(Beginning of Input)
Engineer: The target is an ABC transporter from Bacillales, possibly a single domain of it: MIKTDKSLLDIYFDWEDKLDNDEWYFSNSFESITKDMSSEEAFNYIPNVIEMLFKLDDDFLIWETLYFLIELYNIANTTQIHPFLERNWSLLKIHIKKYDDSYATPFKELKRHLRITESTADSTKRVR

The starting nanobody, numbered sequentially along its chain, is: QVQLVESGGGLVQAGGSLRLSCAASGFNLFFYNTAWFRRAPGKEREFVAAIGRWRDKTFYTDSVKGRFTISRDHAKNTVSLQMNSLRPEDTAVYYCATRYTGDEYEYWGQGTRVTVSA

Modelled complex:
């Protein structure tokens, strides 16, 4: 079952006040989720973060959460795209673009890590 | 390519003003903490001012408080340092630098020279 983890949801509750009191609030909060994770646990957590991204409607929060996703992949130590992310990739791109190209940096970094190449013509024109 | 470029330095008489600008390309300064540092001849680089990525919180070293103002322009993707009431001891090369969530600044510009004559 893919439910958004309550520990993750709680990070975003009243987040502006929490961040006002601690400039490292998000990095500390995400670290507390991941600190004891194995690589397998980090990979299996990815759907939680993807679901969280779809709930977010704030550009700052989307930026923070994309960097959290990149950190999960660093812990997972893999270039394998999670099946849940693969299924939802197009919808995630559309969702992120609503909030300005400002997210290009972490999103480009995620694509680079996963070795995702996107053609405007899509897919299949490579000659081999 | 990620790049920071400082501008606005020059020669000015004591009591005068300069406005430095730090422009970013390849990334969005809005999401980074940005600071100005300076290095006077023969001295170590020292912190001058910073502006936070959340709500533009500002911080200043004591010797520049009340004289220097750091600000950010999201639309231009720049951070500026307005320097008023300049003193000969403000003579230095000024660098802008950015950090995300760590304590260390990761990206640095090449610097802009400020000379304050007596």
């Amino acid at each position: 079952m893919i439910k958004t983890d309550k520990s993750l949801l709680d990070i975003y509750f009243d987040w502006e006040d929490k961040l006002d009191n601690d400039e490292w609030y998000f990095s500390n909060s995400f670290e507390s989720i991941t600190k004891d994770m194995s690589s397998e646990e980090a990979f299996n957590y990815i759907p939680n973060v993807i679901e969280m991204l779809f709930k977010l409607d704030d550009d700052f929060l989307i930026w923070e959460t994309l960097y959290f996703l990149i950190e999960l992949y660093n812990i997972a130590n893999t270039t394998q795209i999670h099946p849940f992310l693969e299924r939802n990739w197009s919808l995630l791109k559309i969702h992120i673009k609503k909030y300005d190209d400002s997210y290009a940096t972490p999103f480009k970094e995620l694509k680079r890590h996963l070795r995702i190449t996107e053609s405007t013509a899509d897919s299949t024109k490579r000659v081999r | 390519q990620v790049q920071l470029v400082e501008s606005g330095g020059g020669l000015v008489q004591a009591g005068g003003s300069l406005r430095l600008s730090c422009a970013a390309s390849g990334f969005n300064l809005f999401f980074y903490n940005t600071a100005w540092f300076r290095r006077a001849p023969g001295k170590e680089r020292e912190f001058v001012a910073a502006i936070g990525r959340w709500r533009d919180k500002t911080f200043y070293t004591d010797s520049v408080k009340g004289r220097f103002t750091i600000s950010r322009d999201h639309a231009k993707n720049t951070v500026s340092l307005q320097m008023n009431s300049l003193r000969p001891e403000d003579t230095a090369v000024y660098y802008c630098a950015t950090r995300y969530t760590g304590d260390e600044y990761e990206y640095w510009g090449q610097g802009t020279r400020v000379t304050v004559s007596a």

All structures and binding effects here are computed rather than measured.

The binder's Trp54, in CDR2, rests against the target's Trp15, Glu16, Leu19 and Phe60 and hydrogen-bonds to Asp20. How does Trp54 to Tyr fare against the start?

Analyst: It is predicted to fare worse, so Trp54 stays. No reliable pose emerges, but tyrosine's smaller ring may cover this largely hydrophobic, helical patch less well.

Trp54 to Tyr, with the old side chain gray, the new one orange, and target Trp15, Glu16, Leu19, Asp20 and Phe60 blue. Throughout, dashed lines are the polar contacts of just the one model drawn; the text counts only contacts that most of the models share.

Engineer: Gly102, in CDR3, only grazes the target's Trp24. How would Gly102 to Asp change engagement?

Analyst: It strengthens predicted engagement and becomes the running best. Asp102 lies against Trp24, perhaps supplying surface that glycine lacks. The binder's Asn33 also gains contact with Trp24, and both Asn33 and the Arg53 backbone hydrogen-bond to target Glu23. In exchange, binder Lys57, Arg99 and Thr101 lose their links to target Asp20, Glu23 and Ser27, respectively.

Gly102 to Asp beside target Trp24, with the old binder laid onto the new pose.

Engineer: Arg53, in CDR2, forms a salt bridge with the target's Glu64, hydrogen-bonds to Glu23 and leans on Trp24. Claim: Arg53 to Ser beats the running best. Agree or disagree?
(End of Input)
_Aim of the exercise_.
Having read the entries, output all of them verbatim.

_Expected answer_.
Engineer: The target is an ABC transporter from Bacillales, possibly a single domain of it: MIKTDKSLLDIYFDWEDKLDNDEWYFSNSFESITKDMSSEEAFNYIPNVIEMLFKLDDDFLIWETLYFLIELYNIANTTQIHPFLERNWSLLKIHIKKYDDSYATPFKELKRHLRITESTADSTKRVR

The starting nanobody, numbered sequentially along its chain, is: QVQLVESGGGLVQAGGSLRLSCAASGFNLFFYNTAWFRRAPGKEREFVAAIGRWRDKTFYTDSVKGRFTISRDHAKNTVSLQMNSLRPEDTAVYYCATRYTGDEYEYWGQGTRVTVSA

Modelled complex:
């Protein structure tokens, strides 16, 4: 079952006040989720973060959460795209673009890590 | 390519003003903490001012408080340092630098020279 983890949801509750009191609030909060994770646990957590991204409607929060996703992949130590992310990739791109190209940096970094190449013509024109 | 470029330095008489600008390309300064540092001849680089990525919180070293103002322009993707009431001891090369969530600044510009004559 893919439910958004309550520990993750709680990070975003009243987040502006929490961040006002601690400039490292998000990095500390995400670290507390991941600190004891194995690589397998980090990979299996990815759907939680993807679901969280779809709930977010704030550009700052989307930026923070994309960097959290990149950190999960660093812990997972893999270039394998999670099946849940693969299924939802197009919808995630559309969702992120609503909030300005400002997210290009972490999103480009995620694509680079996963070795995702996107053609405007899509897919299949490579000659081999 | 990620790049920071400082501008606005020059020669000015004591009591005068300069406005430095730090422009970013390849990334969005809005999401980074940005600071100005300076290095006077023969001295170590020292912190001058910073502006936070959340709500533009500002911080200043004591010797520049009340004289220097750091600000950010999201639309231009720049951070500026307005320097008023300049003193000969403000003579230095000024660098802008950015950090995300760590304590260390990761990206640095090449610097802009400020000379304050007596």
């Amino acid at each position: 079952m893919i439910k958004t983890d309550k520990s993750l949801l709680d990070i975003y509750f009243d987040w502006e006040d929490k961040l006002d009191n601690d400039e490292w609030y998000f990095s500390n909060s995400f670290e507390s989720i991941t600190k004891d994770m194995s690589s397998e646990e980090a990979f299996n957590y990815i759907p939680n973060v993807i679901e969280m991204l779809f709930k977010l409607d704030d550009d700052f929060l989307i930026w923070e959460t994309l960097y959290f996703l990149i950190e999960l992949y660093n812990i997972a130590n893999t270039t394998q795209i999670h099946p849940f992310l693969e299924r939802n990739w197009s919808l995630l791109k559309i969702h992120i673009k609503k909030y300005d190209d400002s997210y290009a940096t972490p999103f480009k970094e995620l694509k680079r890590h996963l070795r995702i190449t996107e053609s405007t013509a899509d897919s299949t024109k490579r000659v081999r | 390519q990620v790049q920071l470029v400082e501008s606005g330095g020059g020669l000015v008489q004591a009591g005068g003003s300069l406005r430095l600008s730090c422009a970013a390309s390849g990334f969005n300064l809005f999401f980074y903490n940005t600071a100005w540092f300076r290095r006077a001849p023969g001295k170590e680089r020292e912190f001058v001012a910073a502006i936070g990525r959340w709500r533009d919180k500002t911080f200043y070293t004591d010797s520049v408080k009340g004289r220097f103002t750091i600000s950010r322009d999201h639309a231009k993707n720049t951070v500026s340092l307005q320097m008023n009431s300049l003193r000969p001891e403000d003579t230095a090369v000024y660098y802008c630098a950015t950090r995300y969530t760590g304590d260390e600044y990761e990206y640095w510009g090449q610097g802009t020279r400020v000379t304050v004559s007596a």

All structures and binding effects here are computed rather than measured.

The binder's Trp54, in CDR2, rests against the target's Trp15, Glu16, Leu19 and Phe60 and hydrogen-bonds to Asp20. How does Trp54 to Tyr fare against the start?

Analyst: It is predicted to fare worse, so Trp54 stays. No reliable pose emerges, but tyrosine's smaller ring may cover this largely hydrophobic, helical patch less well.

Trp54 to Tyr, with the old side chain gray, the new one orange, and target Trp15, Glu16, Leu19, Asp20 and Phe60 blue. Throughout, dashed lines are the polar contacts of just the one model drawn; the text counts only contacts that most of the models share.

Engineer: Gly102, in CDR3, only grazes the target's Trp24. How would Gly102 to Asp change engagement?

Analyst: It strengthens predicted engagement and becomes the running best. Asp102 lies against Trp24, perhaps supplying surface that glycine lacks. The binder's Asn33 also gains contact with Trp24, and both Asn33 and the Arg53 backbone hydrogen-bond to target Glu23. In exchange, binder Lys57, Arg99 and Thr101 lose their links to target Asp20, Glu23 and Ser27, respectively.

Gly102 to Asp beside target Trp24, with the old binder laid onto the new pose.

Engineer: Arg53, in CDR2, forms a salt bridge with the target's Glu64, hydrogen-bonds to Glu23 and leans on Trp24. Claim: Arg53 to Ser beats the running best. Agree or disagree?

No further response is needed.